Once you find the line with "E47Y near target" in the listing below, set down exactly every line from it through the line with "Y47M with A48Y", but no pictures.

☆ ☆ ☆ ☆

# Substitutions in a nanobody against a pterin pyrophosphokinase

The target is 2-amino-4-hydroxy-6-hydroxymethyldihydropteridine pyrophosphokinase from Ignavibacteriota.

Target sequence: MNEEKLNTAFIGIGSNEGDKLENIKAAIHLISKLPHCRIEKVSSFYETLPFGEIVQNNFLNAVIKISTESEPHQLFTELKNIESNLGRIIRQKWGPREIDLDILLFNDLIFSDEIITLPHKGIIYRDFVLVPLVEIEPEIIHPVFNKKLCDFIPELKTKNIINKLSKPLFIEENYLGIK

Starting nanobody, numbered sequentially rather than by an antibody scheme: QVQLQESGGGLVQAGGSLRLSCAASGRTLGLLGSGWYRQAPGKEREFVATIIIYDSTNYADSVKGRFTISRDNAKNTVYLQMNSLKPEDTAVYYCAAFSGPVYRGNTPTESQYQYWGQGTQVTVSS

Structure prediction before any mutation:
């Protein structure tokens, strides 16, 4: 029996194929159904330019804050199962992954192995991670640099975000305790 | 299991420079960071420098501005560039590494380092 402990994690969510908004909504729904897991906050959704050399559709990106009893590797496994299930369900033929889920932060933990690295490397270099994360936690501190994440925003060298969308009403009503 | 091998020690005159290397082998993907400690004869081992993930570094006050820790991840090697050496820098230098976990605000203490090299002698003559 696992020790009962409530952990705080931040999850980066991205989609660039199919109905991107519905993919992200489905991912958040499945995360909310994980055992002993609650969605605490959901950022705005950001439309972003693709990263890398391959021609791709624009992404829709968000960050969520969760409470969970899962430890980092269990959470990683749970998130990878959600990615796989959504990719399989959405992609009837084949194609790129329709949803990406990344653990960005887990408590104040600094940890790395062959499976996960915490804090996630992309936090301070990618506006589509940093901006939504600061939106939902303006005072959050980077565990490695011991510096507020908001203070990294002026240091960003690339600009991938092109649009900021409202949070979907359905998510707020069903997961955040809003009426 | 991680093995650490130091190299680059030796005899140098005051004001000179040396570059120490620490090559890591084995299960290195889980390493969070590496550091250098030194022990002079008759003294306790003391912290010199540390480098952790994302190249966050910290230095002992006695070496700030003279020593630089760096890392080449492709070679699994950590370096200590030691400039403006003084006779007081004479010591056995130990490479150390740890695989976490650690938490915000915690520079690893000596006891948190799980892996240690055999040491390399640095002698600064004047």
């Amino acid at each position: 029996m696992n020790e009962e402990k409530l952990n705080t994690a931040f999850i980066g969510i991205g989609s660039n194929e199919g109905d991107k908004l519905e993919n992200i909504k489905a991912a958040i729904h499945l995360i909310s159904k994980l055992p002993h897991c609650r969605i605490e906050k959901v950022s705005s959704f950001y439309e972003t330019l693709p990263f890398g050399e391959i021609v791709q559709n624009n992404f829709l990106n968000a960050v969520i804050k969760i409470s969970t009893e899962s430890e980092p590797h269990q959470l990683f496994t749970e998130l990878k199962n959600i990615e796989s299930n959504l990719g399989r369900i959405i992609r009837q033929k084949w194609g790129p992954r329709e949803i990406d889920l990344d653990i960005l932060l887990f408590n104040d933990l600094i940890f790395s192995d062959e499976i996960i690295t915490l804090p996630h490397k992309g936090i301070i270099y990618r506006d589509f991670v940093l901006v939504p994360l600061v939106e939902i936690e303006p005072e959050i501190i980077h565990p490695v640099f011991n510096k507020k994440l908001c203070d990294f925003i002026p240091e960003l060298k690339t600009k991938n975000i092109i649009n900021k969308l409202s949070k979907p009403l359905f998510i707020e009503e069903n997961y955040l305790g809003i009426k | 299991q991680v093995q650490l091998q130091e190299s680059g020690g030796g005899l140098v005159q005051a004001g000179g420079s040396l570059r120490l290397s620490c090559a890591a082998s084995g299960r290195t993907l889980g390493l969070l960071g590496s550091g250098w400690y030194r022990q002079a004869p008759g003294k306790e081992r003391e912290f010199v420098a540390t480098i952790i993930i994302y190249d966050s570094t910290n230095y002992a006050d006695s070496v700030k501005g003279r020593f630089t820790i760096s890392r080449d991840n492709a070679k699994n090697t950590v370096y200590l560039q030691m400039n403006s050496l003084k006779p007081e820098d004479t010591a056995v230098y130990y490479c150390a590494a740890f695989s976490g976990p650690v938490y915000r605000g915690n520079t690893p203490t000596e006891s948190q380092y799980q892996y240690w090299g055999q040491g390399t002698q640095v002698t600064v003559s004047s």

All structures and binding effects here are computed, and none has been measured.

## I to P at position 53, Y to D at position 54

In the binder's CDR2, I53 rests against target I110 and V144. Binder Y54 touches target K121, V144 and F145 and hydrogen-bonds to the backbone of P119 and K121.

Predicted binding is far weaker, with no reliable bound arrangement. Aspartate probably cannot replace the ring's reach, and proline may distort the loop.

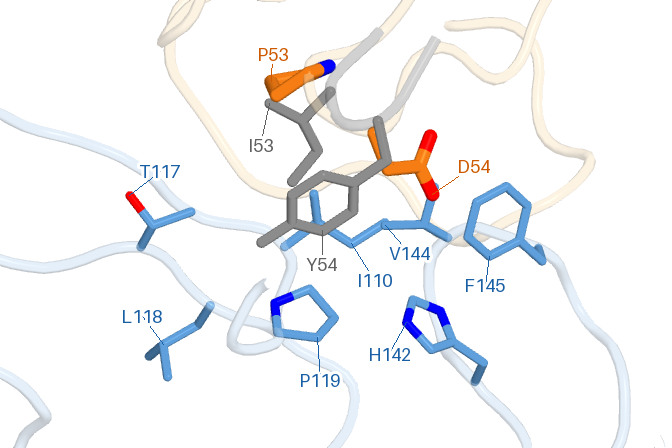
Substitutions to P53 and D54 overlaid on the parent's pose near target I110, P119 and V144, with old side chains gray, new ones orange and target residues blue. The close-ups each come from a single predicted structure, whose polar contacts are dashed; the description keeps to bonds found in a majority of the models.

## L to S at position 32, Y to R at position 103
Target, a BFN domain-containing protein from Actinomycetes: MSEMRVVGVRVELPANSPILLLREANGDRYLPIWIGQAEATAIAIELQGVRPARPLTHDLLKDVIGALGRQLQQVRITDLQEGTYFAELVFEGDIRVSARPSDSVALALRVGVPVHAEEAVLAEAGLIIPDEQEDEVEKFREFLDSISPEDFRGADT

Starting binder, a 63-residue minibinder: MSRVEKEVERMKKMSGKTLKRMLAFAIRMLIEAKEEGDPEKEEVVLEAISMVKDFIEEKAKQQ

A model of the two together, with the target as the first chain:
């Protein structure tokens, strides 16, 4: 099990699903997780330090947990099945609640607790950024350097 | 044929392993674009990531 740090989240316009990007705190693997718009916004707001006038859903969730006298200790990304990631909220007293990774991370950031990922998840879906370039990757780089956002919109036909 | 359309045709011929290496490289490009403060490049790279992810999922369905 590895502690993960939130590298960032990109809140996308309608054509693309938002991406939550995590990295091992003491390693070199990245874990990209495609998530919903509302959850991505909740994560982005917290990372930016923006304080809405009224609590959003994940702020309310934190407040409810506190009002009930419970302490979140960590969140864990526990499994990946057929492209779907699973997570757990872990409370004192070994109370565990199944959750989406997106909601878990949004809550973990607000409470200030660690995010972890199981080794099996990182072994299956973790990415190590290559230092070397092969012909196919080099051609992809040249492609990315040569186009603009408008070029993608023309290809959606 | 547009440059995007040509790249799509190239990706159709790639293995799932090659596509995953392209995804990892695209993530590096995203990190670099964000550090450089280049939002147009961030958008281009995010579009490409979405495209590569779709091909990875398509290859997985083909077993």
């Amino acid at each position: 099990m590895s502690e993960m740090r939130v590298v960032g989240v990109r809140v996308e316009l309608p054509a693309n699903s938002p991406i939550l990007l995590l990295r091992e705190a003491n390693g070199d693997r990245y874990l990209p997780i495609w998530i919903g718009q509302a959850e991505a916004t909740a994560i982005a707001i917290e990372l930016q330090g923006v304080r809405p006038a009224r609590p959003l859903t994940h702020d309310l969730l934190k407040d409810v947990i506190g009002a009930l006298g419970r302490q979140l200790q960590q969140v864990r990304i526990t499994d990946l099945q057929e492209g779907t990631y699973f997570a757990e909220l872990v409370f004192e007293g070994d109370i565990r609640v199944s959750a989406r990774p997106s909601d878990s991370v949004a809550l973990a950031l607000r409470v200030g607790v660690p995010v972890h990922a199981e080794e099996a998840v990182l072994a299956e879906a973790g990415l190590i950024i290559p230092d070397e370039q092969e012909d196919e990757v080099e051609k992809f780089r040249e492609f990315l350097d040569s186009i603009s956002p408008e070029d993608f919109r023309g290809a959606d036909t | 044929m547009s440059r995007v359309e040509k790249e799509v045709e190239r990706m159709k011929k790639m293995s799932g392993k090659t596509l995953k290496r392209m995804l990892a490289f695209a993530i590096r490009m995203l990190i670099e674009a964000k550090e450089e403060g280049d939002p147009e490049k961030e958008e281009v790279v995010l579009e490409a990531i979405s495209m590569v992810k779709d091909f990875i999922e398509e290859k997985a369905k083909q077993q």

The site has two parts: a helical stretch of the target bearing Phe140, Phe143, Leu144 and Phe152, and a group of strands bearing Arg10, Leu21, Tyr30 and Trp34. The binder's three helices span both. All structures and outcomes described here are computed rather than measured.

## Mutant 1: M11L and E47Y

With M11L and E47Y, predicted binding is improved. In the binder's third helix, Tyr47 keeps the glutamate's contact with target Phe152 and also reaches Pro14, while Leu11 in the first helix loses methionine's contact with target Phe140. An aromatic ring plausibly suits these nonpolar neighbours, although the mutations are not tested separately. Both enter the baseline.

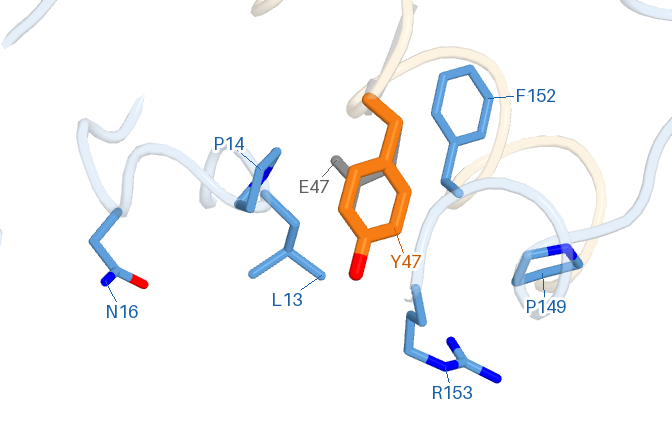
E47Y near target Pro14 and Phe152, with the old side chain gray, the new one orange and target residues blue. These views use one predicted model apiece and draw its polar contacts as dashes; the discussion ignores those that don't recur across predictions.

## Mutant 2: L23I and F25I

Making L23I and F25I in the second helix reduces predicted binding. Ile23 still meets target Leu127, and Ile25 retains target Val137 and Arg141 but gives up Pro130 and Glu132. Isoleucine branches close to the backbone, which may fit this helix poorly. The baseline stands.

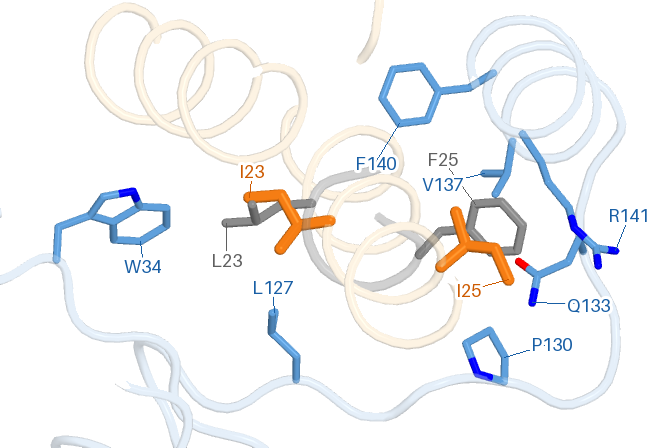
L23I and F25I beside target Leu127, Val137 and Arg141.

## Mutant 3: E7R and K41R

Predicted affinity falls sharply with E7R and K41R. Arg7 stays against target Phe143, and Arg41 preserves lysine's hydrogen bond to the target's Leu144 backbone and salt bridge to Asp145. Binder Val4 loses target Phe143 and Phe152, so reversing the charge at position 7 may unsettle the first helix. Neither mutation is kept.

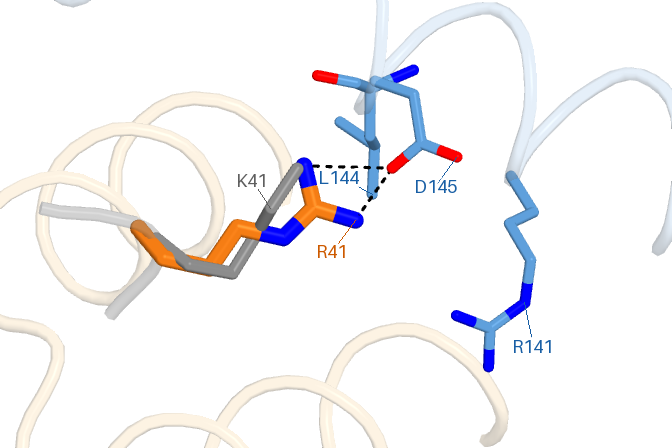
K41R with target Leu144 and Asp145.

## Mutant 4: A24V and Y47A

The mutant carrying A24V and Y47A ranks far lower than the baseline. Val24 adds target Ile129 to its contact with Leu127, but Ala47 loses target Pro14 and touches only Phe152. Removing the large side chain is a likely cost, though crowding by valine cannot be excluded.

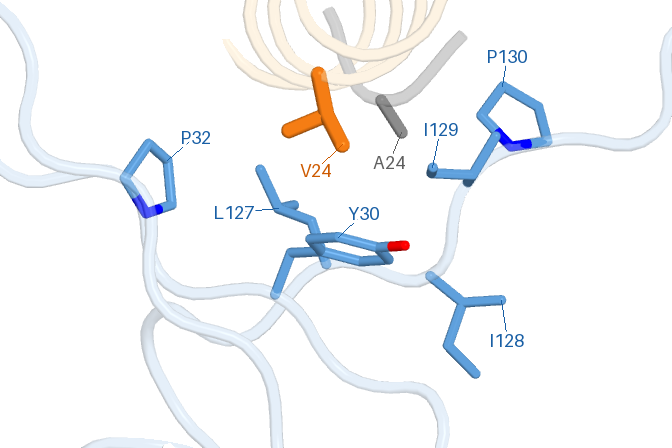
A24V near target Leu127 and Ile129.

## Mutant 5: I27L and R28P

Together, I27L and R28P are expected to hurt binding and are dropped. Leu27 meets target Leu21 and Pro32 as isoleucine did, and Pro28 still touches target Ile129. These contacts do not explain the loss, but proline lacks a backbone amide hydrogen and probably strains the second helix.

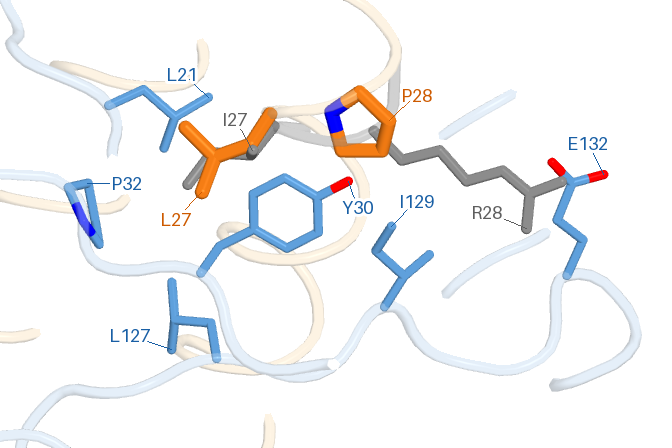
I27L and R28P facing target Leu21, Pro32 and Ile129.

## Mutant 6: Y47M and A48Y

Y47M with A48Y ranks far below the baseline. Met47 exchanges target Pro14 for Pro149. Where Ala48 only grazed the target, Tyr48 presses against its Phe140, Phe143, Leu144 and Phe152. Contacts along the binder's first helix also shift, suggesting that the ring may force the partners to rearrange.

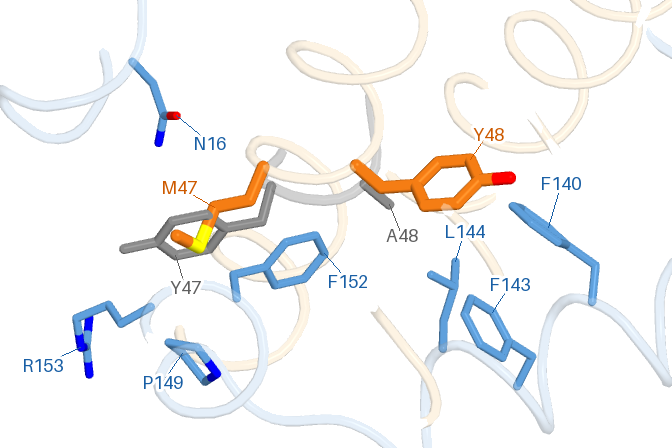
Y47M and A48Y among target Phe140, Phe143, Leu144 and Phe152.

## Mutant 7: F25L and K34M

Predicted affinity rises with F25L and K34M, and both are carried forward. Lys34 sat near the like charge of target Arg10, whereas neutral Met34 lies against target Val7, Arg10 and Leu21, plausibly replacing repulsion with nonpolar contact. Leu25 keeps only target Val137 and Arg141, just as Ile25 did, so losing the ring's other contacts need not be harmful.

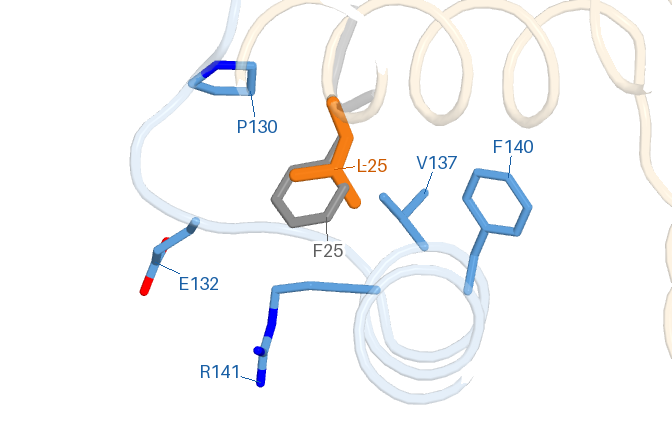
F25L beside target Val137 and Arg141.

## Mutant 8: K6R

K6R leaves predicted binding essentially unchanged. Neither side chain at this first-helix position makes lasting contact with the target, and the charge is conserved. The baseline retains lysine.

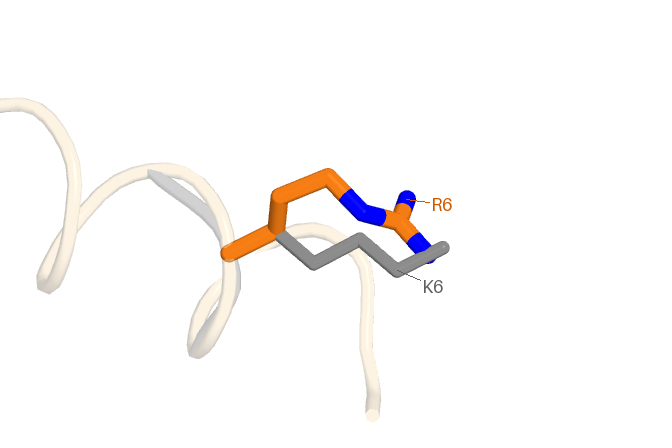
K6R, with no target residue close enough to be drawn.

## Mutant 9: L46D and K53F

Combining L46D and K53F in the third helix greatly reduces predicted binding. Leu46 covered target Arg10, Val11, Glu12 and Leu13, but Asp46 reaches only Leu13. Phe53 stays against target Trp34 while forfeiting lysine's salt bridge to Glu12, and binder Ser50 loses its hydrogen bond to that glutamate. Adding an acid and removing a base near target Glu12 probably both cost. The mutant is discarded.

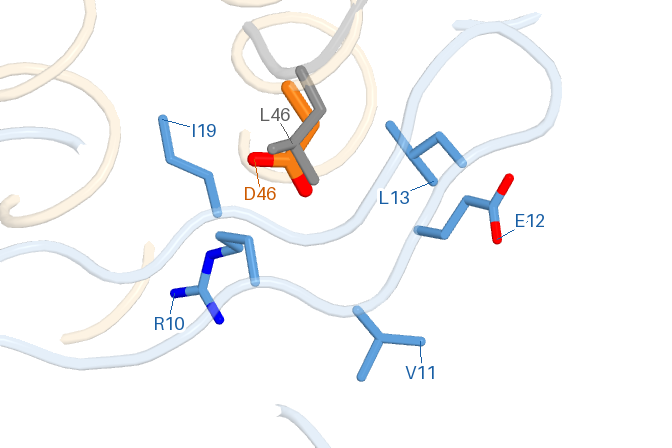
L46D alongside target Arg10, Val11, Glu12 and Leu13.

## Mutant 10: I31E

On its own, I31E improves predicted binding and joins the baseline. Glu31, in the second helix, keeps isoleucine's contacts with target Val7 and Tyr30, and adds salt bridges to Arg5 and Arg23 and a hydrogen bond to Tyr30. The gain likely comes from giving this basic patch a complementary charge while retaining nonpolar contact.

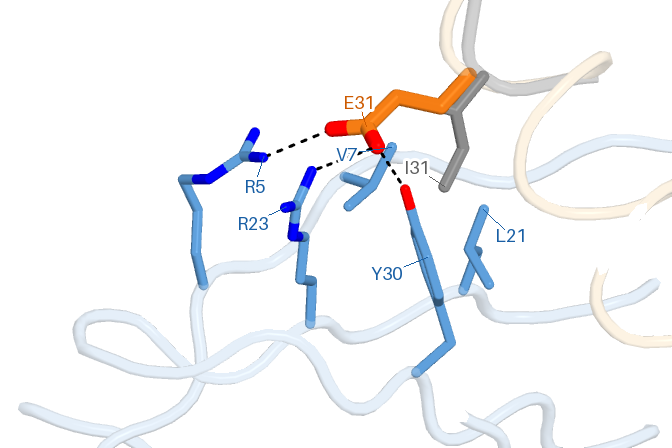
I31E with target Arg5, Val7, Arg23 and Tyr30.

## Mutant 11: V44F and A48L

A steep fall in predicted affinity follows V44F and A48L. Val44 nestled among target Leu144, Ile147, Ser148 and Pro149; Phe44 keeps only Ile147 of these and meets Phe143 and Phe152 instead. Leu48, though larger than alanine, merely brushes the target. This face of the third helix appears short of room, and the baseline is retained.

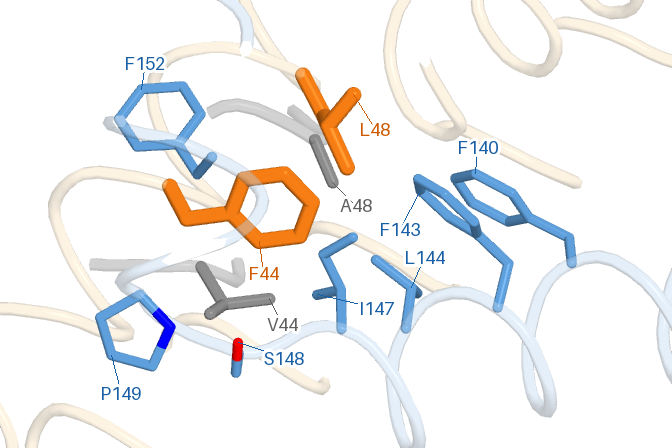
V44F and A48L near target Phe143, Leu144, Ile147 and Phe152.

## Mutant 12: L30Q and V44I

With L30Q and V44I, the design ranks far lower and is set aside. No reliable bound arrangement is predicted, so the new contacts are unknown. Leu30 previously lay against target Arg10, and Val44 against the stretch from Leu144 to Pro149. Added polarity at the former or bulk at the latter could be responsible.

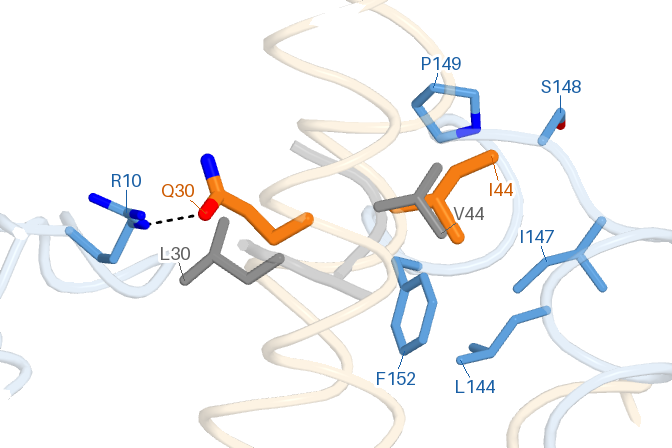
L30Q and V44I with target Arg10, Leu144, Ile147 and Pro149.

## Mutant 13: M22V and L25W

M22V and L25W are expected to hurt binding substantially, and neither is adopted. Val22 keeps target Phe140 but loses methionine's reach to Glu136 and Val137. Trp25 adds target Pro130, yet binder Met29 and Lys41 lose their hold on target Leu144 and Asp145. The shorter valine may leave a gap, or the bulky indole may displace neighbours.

☆ ☆ ☆ ☆

**Solution to this exercise**
E47Y near target Pro14 and Phe152, with the old side chain gray, the new one orange and target residues blue. These views use one predicted model apiece and draw its polar contacts as dashes; the discussion ignores those that don't recur across predictions.

## Mutant 2: L23I and F25I

Making L23I and F25I in the second helix reduces predicted binding. Ile23 still meets target Leu127, and Ile25 retains target Val137 and Arg141 but gives up Pro130 and Glu132. Isoleucine branches close to the backbone, which may fit this helix poorly. The baseline stands.

L23I and F25I beside target Leu127, Val137 and Arg141.

## Mutant 3: E7R and K41R

Predicted affinity falls sharply with E7R and K41R. Arg7 stays against target Phe143, and Arg41 preserves lysine's hydrogen bond to the target's Leu144 backbone and salt bridge to Asp145. Binder Val4 loses target Phe143 and Phe152, so reversing the charge at position 7 may unsettle the first helix. Neither mutation is kept.

K41R with target Leu144 and Asp145.

## Mutant 4: A24V and Y47A

The mutant carrying A24V and Y47A ranks far lower than the baseline. Val24 adds target Ile129 to its contact with Leu127, but Ala47 loses target Pro14 and touches only Phe152. Removing the large side chain is a likely cost, though crowding by valine cannot be excluded.

A24V near target Leu127 and Ile129.

## Mutant 5: I27L and R28P

Together, I27L and R28P are expected to hurt binding and are dropped. Leu27 meets target Leu21 and Pro32 as isoleucine did, and Pro28 still touches target Ile129. These contacts do not explain the loss, but proline lacks a backbone amide hydrogen and probably strains the second helix.

I27L and R28P facing target Leu21, Pro32 and Ile129.

## Mutant 6: Y47M and A48Y

Y47M with A48Y ranks far below the baseline. Met47 exchanges target Pro14 for Pro149. Where Ala48 only grazed the target, Tyr48 presses against its Phe140, Phe143, Leu144 and Phe152. Contacts along the binder's first helix also shift, suggesting that the ring may force the partners to rearrange.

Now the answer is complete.